Problem requirements ::
Scan the entries below for the word "binding". Copy out every line in which it occurs.

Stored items
--*--
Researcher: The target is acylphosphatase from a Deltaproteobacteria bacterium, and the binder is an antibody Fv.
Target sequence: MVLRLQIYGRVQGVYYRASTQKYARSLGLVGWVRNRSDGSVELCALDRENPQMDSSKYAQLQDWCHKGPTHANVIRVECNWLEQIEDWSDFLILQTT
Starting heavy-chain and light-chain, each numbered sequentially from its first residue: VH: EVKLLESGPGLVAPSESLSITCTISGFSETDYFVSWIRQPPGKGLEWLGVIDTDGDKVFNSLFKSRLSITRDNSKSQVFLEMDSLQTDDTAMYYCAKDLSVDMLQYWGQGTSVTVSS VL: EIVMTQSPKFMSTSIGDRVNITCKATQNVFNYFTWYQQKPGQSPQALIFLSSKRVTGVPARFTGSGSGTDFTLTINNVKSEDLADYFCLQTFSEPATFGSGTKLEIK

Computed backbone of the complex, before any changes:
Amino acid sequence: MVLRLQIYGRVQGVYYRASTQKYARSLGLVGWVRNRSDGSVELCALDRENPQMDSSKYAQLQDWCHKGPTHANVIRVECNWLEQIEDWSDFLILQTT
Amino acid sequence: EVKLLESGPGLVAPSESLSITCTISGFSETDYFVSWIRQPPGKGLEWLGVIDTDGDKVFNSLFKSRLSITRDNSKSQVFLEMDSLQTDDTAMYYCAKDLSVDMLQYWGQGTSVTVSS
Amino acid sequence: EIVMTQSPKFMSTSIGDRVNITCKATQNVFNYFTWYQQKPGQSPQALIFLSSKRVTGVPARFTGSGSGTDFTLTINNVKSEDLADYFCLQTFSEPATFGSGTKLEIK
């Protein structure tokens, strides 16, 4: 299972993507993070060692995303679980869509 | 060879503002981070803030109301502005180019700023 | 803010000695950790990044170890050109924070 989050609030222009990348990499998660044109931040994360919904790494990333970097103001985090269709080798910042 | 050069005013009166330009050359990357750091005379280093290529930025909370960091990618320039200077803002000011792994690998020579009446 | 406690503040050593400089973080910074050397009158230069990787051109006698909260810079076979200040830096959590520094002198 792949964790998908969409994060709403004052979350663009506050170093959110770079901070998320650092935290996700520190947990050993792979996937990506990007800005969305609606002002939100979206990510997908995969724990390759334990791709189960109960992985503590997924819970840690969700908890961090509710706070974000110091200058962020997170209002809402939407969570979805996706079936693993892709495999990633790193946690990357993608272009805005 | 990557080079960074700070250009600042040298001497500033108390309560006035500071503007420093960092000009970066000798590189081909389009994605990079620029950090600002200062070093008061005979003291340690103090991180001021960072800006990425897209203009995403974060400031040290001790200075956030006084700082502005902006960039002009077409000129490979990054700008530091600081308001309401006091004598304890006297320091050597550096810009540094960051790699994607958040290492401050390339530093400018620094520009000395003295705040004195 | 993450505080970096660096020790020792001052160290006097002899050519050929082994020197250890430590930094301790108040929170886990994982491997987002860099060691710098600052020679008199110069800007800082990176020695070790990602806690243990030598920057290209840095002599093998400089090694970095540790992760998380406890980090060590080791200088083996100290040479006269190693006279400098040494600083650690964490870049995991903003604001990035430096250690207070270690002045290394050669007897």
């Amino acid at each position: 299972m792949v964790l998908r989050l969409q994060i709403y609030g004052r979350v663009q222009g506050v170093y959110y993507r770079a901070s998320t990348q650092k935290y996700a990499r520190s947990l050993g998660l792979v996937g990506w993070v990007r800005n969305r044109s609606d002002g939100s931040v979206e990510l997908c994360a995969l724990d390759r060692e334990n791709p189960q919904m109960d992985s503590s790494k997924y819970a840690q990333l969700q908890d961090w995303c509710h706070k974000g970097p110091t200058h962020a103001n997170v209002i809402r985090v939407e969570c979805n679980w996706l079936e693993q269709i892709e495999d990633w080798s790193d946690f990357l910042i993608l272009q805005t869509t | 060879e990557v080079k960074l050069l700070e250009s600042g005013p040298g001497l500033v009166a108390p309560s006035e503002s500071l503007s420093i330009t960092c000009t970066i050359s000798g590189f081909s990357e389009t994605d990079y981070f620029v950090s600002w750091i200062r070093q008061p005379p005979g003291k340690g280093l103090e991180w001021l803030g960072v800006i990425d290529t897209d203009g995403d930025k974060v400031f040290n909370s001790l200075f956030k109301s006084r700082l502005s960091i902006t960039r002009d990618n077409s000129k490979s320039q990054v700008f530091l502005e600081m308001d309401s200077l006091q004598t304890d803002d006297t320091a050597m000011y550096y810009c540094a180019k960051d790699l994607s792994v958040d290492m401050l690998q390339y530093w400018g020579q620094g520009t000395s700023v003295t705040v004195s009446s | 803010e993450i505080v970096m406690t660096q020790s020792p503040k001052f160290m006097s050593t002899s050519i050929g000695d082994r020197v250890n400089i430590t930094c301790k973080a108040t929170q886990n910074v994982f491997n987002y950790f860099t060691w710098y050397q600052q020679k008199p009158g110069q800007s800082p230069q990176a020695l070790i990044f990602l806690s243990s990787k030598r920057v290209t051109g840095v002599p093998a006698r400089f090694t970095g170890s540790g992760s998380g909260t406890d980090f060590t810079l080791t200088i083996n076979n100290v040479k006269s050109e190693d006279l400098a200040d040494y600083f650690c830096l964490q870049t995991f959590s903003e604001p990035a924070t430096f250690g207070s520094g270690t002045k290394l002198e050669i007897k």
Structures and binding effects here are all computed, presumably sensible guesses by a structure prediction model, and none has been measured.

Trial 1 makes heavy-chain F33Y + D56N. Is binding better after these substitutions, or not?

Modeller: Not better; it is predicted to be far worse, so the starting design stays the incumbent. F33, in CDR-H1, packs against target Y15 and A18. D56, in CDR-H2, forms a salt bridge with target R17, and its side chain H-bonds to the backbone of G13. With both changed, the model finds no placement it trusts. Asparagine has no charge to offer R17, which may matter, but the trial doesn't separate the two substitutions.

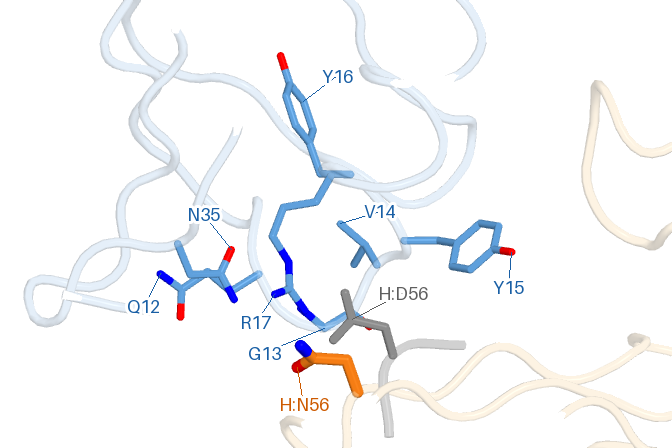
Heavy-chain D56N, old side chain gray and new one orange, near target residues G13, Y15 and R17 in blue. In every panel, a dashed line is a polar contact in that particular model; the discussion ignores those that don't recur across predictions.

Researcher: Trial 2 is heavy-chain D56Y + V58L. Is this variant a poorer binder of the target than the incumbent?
--*--
Written reply ::
Structures and binding effects here are all computed, presumably sensible guesses by a structure prediction model, and none has been measured.
Trial 1 makes heavy-chain F33Y + D56N. Is binding better after these substitutions, or not?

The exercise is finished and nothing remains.